RECORDS FOR THIS EXERCISE Block Start

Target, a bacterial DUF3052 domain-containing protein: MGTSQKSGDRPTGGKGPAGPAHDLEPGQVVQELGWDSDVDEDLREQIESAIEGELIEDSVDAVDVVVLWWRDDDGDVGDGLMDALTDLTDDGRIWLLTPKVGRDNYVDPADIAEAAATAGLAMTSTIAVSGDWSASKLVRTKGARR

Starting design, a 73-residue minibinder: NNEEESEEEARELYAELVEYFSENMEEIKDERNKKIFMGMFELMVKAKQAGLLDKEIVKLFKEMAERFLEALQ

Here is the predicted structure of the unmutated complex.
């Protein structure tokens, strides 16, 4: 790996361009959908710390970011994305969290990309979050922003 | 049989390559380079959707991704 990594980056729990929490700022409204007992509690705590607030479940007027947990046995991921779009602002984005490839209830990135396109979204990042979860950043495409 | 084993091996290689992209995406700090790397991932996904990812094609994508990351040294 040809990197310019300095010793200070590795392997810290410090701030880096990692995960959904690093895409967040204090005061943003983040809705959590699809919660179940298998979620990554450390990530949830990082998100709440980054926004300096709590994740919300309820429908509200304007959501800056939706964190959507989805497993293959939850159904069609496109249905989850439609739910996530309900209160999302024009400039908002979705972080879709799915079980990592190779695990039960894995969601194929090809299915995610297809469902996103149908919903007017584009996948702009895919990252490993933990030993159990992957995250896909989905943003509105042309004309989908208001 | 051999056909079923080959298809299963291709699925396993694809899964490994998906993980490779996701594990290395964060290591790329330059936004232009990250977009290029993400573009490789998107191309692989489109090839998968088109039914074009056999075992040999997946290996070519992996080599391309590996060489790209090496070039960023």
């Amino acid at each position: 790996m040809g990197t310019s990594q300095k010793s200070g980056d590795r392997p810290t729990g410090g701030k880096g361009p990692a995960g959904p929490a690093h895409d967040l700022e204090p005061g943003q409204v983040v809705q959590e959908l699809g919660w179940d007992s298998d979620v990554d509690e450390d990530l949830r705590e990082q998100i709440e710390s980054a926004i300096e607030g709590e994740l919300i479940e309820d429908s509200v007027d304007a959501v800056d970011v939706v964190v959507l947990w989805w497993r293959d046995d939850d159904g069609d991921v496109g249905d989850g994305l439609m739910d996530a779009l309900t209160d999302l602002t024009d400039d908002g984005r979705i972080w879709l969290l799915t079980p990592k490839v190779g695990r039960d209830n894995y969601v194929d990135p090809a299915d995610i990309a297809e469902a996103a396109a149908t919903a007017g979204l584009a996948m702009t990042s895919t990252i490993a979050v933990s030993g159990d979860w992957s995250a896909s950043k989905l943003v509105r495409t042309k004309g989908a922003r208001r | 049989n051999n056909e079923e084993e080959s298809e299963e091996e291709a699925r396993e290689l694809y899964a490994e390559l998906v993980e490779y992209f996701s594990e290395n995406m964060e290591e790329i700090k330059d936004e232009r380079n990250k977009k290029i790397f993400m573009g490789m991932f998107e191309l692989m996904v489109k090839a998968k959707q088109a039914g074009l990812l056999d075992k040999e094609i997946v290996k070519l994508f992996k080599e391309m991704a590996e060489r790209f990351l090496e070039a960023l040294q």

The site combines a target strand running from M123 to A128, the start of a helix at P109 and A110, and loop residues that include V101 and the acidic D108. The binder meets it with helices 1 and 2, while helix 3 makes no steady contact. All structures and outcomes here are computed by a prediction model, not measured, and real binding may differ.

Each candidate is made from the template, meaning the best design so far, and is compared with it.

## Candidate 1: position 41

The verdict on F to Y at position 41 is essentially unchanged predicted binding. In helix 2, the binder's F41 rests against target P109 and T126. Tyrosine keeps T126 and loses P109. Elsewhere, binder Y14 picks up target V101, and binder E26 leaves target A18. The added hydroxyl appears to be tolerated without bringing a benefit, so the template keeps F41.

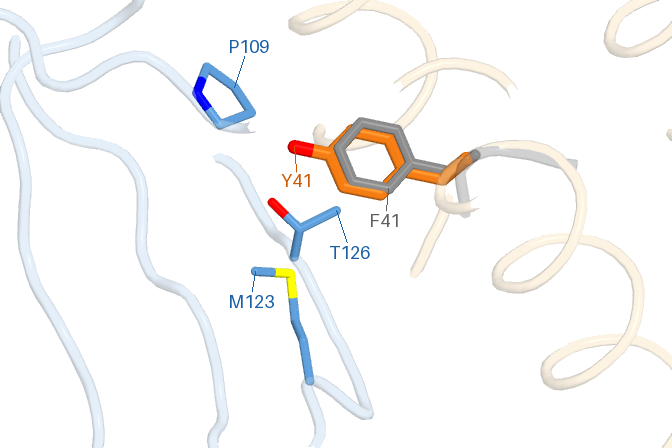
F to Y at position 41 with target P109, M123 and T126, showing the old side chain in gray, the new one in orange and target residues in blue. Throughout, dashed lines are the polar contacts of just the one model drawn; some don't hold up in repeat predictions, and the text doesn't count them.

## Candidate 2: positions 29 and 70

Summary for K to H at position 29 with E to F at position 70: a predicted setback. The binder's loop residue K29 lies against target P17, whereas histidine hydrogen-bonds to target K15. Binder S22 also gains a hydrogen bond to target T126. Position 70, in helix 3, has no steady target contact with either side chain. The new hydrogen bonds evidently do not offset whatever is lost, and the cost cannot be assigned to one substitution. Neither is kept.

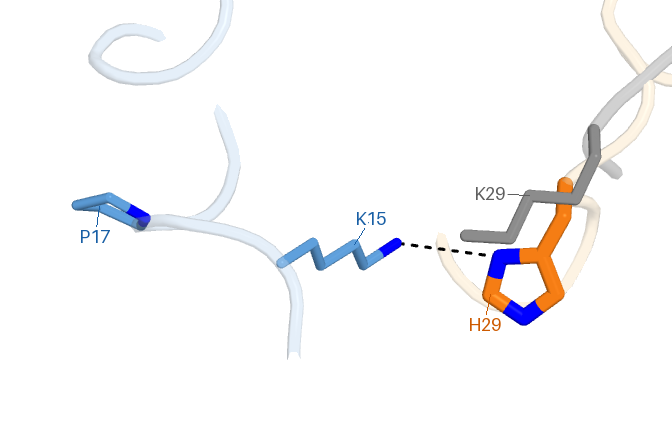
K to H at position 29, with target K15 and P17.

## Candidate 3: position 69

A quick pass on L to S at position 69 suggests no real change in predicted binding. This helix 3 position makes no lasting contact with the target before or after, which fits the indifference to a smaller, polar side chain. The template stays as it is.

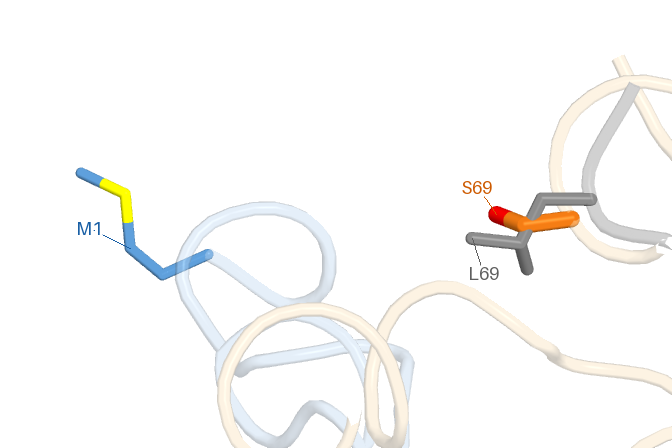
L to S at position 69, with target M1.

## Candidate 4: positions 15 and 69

RECORDS FOR THIS EXERCISE Block End
RECORDS FOR THIS EXERCISE Block Start

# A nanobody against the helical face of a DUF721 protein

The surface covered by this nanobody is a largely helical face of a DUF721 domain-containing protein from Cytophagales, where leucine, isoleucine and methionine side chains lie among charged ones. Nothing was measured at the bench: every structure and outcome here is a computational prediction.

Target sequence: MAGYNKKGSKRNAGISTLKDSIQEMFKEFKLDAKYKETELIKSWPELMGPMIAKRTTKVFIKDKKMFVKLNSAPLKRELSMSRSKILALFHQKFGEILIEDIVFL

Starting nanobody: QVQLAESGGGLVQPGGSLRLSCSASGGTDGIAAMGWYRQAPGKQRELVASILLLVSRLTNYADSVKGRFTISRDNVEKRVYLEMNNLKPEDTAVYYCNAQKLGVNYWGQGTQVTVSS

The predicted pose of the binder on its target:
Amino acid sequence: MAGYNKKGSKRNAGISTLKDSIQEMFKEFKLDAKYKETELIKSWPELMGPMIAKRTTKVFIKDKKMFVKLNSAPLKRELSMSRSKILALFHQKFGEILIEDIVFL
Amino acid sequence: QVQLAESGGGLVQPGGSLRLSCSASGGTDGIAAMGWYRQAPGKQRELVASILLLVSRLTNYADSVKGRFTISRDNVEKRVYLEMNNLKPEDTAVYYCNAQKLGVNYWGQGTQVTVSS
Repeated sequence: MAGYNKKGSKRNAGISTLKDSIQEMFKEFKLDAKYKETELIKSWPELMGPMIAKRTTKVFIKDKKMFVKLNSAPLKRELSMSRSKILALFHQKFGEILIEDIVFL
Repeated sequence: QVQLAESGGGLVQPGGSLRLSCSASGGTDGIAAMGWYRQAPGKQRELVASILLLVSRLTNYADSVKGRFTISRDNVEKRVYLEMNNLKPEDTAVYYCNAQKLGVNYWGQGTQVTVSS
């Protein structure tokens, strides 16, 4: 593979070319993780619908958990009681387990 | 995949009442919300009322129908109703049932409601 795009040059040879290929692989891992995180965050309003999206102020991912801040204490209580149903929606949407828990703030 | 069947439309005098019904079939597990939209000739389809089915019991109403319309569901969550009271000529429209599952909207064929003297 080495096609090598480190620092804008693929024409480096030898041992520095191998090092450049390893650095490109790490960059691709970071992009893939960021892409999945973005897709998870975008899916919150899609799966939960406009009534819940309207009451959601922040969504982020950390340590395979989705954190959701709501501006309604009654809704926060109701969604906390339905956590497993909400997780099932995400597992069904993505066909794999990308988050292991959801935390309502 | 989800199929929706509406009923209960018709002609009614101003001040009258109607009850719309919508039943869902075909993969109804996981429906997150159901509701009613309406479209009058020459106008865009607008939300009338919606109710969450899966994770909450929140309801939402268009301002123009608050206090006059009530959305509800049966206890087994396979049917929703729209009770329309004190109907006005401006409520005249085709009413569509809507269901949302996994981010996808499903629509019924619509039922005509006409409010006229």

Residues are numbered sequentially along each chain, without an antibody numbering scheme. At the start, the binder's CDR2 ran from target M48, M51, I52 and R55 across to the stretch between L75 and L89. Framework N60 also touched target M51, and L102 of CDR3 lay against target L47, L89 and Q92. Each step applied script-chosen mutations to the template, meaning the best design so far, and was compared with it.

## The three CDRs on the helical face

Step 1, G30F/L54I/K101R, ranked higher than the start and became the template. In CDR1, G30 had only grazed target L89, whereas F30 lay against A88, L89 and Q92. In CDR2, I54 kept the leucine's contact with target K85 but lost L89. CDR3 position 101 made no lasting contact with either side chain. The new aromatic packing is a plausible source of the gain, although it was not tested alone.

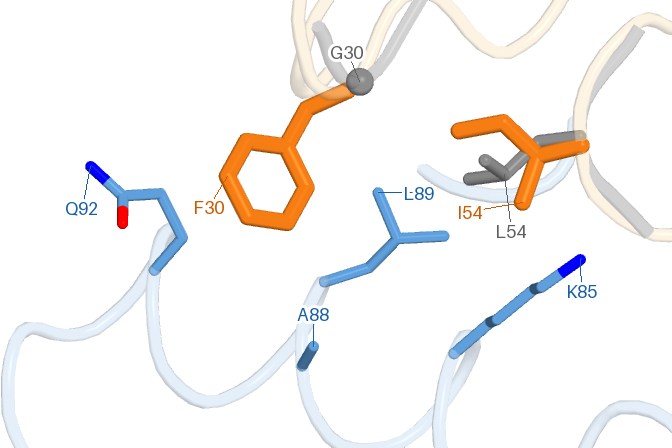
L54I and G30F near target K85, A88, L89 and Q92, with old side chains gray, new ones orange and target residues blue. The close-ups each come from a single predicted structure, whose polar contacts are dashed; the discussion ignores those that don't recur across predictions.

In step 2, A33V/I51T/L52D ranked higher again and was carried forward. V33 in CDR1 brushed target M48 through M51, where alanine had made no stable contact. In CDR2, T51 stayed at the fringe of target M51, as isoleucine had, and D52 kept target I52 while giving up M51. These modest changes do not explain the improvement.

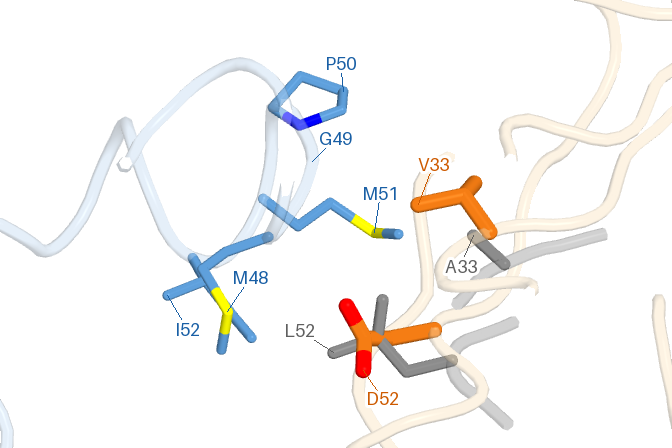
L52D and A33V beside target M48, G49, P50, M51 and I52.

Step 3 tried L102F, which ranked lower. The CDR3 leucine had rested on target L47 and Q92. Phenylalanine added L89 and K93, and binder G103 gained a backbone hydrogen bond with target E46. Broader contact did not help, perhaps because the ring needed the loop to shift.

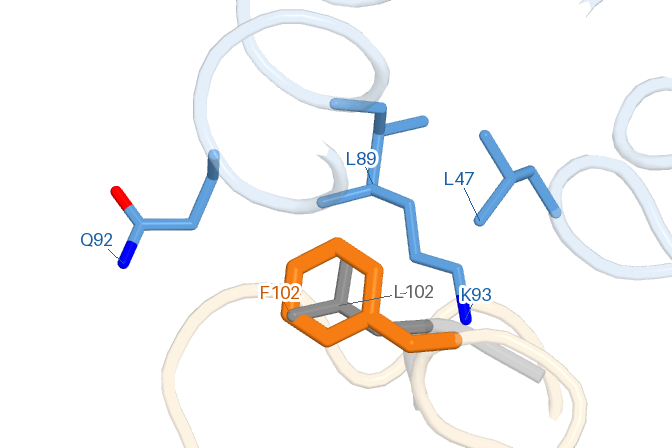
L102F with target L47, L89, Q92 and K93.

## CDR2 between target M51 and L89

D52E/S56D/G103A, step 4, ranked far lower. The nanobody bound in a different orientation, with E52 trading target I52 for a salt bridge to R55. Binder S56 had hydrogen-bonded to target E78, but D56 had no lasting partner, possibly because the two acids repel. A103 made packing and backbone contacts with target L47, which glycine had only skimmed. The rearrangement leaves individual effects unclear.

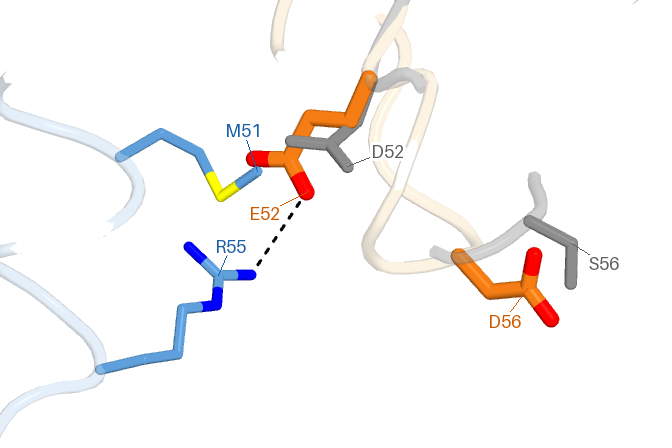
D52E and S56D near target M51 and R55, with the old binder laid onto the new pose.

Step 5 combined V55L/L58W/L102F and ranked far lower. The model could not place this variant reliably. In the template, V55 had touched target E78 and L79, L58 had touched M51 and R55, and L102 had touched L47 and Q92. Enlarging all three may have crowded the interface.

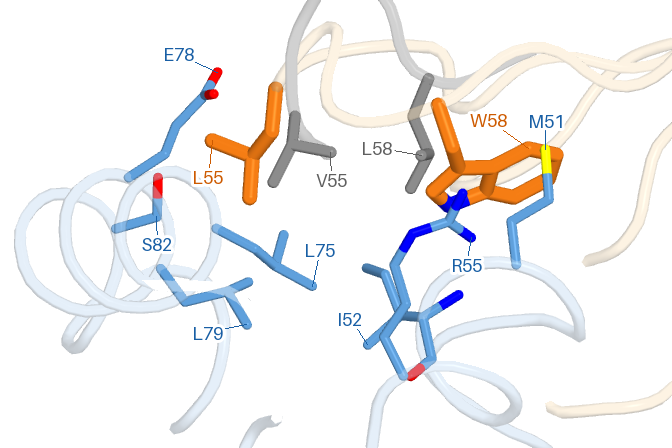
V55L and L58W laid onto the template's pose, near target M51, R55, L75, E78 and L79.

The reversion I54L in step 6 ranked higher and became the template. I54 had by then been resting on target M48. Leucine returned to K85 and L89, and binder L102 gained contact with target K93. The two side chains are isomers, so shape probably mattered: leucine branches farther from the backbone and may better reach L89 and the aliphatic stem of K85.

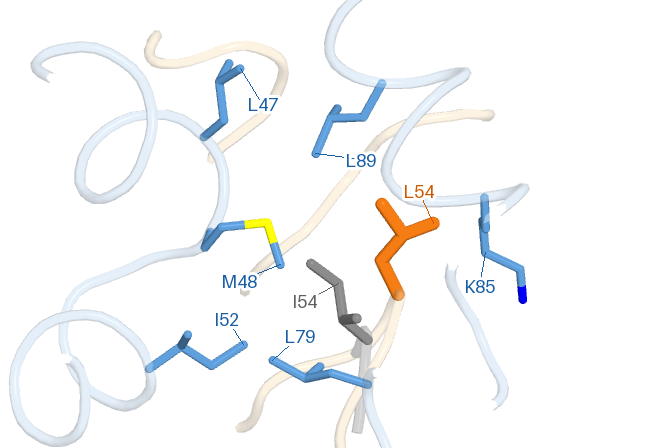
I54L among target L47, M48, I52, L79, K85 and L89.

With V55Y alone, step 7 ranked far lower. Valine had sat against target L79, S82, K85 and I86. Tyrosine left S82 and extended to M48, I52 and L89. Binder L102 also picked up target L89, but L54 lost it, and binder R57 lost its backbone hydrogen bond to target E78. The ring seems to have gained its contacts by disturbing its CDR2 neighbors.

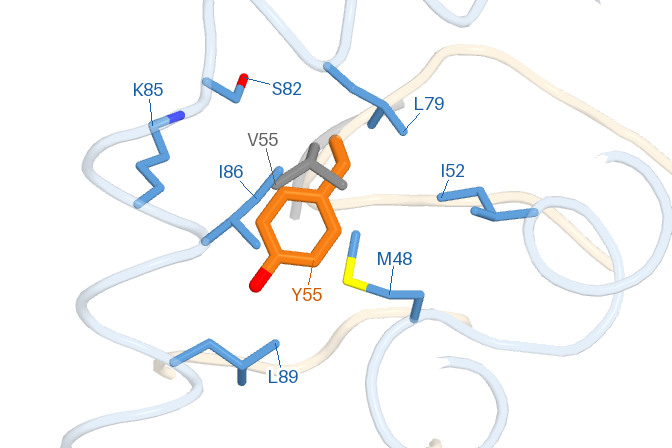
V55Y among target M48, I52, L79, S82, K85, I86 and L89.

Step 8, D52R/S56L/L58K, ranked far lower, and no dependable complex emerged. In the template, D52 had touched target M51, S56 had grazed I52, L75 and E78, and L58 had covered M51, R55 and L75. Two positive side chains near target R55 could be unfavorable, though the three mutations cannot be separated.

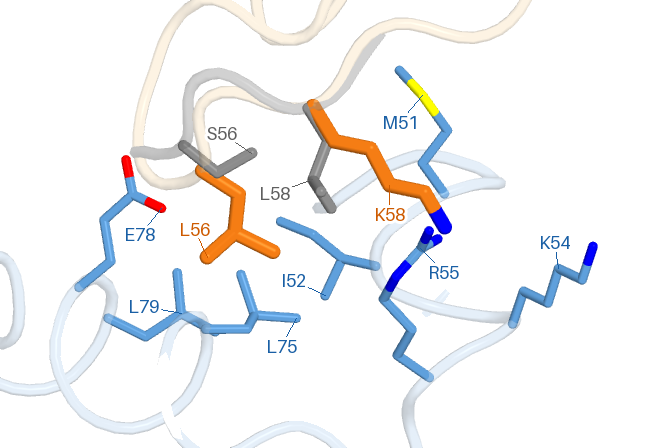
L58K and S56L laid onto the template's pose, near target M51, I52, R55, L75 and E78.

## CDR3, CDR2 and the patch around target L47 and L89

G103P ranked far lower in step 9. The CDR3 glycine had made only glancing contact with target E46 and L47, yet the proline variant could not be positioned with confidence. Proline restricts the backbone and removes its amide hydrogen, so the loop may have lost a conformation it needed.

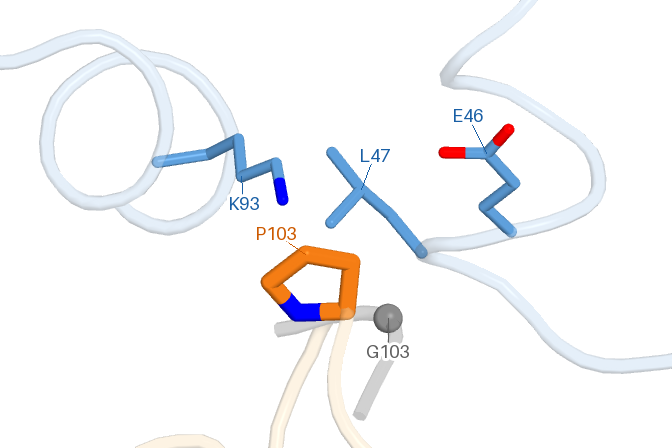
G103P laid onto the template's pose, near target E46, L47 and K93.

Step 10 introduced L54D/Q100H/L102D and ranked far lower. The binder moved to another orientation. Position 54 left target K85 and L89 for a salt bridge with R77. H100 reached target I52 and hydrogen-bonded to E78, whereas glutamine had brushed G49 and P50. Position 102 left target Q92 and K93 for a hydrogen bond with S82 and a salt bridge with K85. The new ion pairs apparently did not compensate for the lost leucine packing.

RECORDS FOR THIS EXERCISE Block End

■ REQUIRED ACTION
Write only the number of lines in the entries that contain the word "Starting".

■ ANSWER BOX
2